Pinus arunachalensis

Scientific classification
- Kingdom: Plantae
- Clade: Tracheophytes
- Clade: Gymnospermae
- Division: Pinophyta
- Class: Pinopsida
- Order: Pinales
- Family: Pinaceae
- Genus: Pinus
- Subgenus: P. subg. Strobus
- Section: P. sect. Quinquefoliae
- Subsection: P. subsect. Strobus
- Species: P. arunachalensis
- Binomial name: Pinus arunachalensis R.C.Srivastava, 2017
- Synonyms: Pinus parva (K.C.Sahni) R.C.Srivastava; Pinus wallichiana var. parva K.C.Sahni; Pinus wallichiana subsp. parva (K.C.Sahni) Silba; Pinus daflaensis Mahasin Ali Khan & Subir Bera;

= Pinus arunachalensis =

- Genus: Pinus
- Species: arunachalensis
- Authority: R.C.Srivastava, 2017
- Synonyms: Pinus parva (K.C.Sahni) R.C.Srivastava, Pinus wallichiana var. parva K.C.Sahni, Pinus wallichiana subsp. parva (K.C.Sahni) Silba, Pinus daflaensis Mahasin Ali Khan & Subir Bera

Species of conifer

Pinus arunachalensis is a species of large-sized conifer in the family Pinaceae.

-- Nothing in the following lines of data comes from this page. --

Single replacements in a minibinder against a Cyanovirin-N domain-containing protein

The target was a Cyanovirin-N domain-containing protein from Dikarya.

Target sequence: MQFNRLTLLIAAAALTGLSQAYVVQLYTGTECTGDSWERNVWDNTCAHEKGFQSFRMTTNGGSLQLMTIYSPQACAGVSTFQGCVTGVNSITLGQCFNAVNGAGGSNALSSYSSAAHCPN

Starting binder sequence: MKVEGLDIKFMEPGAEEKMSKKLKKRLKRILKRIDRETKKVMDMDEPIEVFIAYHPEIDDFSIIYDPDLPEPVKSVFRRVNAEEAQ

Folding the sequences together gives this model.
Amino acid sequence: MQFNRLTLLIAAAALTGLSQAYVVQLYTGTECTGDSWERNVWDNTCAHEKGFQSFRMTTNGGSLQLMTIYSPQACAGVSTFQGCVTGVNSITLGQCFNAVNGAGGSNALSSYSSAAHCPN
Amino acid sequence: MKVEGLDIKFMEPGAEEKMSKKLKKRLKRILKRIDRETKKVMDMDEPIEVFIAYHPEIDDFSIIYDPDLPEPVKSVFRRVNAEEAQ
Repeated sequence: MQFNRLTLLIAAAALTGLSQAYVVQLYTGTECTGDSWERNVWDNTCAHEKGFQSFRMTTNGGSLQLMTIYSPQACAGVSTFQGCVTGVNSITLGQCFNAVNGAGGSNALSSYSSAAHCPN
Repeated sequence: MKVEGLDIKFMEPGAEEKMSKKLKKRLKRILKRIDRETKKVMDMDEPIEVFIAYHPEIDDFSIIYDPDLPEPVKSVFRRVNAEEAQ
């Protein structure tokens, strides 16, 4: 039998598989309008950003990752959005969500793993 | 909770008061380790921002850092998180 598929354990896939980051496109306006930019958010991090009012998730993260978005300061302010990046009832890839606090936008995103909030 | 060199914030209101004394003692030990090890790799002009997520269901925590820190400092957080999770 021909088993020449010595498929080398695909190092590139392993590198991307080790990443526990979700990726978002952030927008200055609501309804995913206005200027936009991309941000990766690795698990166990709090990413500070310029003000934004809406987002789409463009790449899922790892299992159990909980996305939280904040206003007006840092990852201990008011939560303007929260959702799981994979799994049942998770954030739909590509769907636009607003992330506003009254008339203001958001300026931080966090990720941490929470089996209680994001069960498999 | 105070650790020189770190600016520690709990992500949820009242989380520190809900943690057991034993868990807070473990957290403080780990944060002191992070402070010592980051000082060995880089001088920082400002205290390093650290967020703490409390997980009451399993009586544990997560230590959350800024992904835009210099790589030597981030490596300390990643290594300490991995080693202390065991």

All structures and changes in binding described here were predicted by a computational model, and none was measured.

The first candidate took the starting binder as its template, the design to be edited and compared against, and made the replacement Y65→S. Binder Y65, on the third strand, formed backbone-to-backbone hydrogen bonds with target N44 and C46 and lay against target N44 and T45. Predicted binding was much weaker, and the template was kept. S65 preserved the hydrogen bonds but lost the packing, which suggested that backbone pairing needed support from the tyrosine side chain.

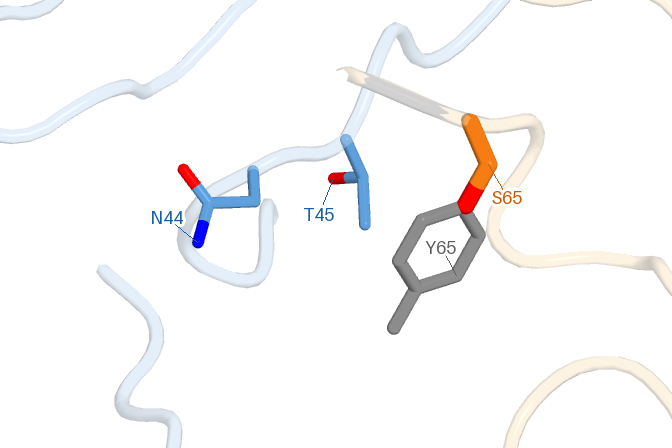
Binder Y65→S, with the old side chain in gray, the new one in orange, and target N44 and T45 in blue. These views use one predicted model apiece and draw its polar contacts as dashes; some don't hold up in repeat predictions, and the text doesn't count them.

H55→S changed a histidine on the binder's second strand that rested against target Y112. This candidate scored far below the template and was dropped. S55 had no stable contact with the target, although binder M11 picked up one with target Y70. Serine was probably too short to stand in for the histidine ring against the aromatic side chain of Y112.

It is native to the Arunachal Pradesh state of northeastern India, specifically near the towns or districts of Tawang and West Kameng in the eastern Himalayan Mountains, from which Pinus ravii is also found. The species range is located within a temperate climate. It has a smaller structure and size than Pinus wallichiana, but is larger than Pinus ravii.

== Etymology ==
The Latin epithet "arunachalensis" in Pinus arunachalensis was named for the state of Arunachal Pradesh, India.

It was originally listed under the now regarded synonym: Pinus parva (Pinus wallichiana var. parva), but the same scientific name was already taken for a fossil pine species, hence it was renamed and revised as such.